Mean, standard deviation (SD) and calculated LOD and LOQ.

Compound	Atrazine	DEA	DIA	HA	Simazine	S-metolachlor
Mean (ng L−1)	4.52	3.56	1.73	10.86	0.99	14.75
SD (ng L−1)	0.59	2.75	1.01	5.26	0.58	1.01
LOD (ng L−1)	3	10	4	21	2	4
LOQ (ng L−1)	10	31	12	63	7	12

For all the other analytes, blank quantification corresponded to noise integration, and Eqs. (1) and (2) were used to calculate LOD and LOQ. Limits of quantification were higher than using the signal-to-noise ratio.

To achieve accurate quantification of the analytes, triplicates of both natural and spiked samples were injected to determine accuracy and repeatability. To avoid volume variation of the spiked sample, 10 µL of a mix of standard solution (500 µg L⁻¹) was added to the 2-mL sample prior to analysis, which corresponds to a final concentration of 2.5 µg L⁻¹ of each compound (Table 5). This protocol was repeated to obtain a final concentration of 0.25 µg L⁻¹ with another sample (Table 6). A sampling site that was not too contaminated was spiked to avoid concentrations higher than 5 µg L⁻¹.

Table 5.

Average, standard deviation of natural and spiked samples and accuracy at 2.5 µg L⁻¹.

Compound	Atrazine	DEA	DIA	HA	Simazine	S-metolachlor
Average natural sample (ng L−1)	ND	ND	ND	1344	ND	ND
SD (%)				6
Average of spiked samples (ng L−1)	2121	2160	2202	4038	2097	2249
Standard deviation	13	13	14	7	13	11
Recovery (%)	85	86	88	92	84	90

Table 6.

Average, standard deviation of natural and spiked samples and accuracy at 0.250 µg L⁻¹.
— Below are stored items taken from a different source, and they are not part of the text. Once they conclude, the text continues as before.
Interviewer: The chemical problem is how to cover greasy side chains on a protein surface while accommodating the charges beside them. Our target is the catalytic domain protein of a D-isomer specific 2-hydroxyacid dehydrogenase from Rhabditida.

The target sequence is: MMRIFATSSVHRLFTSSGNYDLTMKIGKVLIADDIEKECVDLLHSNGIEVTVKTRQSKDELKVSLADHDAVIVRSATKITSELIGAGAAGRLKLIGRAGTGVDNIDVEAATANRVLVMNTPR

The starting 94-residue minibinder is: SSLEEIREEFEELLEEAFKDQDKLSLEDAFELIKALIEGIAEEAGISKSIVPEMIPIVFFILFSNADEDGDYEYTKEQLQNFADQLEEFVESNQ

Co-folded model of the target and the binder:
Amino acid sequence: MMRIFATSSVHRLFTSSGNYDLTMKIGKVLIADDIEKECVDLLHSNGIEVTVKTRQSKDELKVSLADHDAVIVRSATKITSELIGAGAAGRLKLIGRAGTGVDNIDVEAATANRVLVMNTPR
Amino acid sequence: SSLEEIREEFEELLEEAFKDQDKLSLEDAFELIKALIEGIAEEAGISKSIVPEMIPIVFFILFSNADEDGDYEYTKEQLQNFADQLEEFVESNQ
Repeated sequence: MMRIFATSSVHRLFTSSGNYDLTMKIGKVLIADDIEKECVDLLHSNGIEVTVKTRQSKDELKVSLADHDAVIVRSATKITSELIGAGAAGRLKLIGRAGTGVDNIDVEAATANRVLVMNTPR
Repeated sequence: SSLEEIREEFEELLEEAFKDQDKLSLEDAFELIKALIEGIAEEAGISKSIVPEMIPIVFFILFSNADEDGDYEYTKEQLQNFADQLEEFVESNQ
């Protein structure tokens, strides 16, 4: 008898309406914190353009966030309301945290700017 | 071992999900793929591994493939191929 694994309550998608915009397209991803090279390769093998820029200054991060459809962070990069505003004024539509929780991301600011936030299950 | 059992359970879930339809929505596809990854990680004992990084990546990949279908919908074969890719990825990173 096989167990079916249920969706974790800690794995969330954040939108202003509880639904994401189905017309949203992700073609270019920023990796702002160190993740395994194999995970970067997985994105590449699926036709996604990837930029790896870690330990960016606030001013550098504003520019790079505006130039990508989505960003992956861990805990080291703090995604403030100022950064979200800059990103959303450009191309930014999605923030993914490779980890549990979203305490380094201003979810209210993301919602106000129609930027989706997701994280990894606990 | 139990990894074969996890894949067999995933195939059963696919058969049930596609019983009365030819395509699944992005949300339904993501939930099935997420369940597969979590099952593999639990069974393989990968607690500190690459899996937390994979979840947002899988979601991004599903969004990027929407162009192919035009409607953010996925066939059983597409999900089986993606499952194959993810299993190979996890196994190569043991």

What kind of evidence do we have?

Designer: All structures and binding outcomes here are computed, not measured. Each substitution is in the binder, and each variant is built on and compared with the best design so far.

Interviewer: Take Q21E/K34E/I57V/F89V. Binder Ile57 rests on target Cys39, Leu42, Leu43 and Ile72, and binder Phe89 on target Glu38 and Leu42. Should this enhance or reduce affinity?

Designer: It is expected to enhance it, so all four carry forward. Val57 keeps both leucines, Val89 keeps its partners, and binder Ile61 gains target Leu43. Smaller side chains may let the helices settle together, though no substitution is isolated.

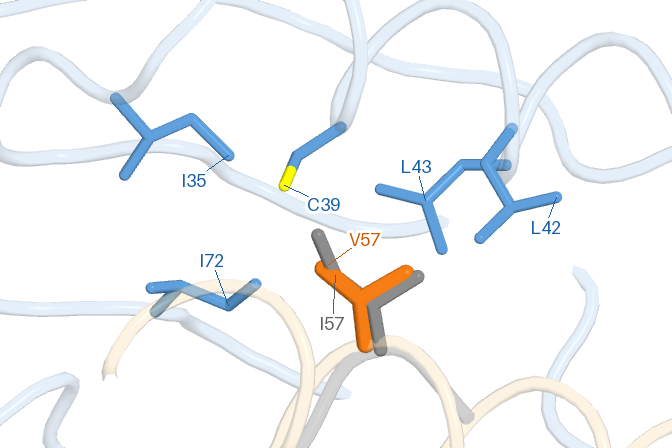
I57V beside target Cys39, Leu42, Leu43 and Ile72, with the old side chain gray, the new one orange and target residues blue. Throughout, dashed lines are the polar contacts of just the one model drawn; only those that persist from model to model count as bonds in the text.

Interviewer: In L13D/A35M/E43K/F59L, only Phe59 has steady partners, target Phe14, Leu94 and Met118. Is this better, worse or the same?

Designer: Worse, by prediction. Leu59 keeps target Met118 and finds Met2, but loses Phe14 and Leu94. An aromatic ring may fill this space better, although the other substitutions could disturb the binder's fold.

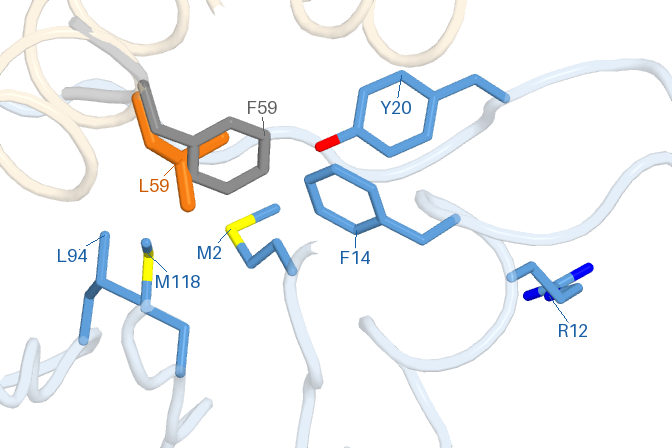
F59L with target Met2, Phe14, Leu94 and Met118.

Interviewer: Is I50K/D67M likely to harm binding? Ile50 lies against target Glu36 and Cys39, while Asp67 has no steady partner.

Compound	Atrazine	DEA	DIA	HA	Simazine	S-metolachlor
Average natural sample (ng L−1)	76	294	ND	ND	ND	ND
Average of spiked samples (ng L−1)	257	256	265	271	253	265
Standard deviation	1	2	2	2	5	2
Recovery (%)	103	103	106	108	101	106

Repeatability was estimated using the standard deviation of triplicates of natural (when available) and spiked samples. Accuracy was the difference between the concentration in spiked samples and the theoretical concentration of 2500 ng L⁻¹. For HA, the average in the natural sample concentration was removed to calculate accuracy.

For all analytes, this method was validated with a mean LOQ of 20 ng L⁻¹. This value is high considering the analytical performance of the LC-MS/MS, due to the calculation method. Lower LOQ can be calculated using SNR, especially in pure or tap water but it does not reflect the accuracy requirements for analytical methods. Concentrations lower than 20 ng L⁻¹ were then considered to be not quantified and the first level of analytical curve was kept at 10 ng L⁻¹. Even if only 2 mL of water is sampled, this method show that we still have a good recovery and accuracy compared to previous studies. Uncertainties are estimated to be less than 20% in both low and high spiked concentrations, including uncertainties on the spiked volume.

Declaration of Competing Interest

Authors declare no conflict of interest.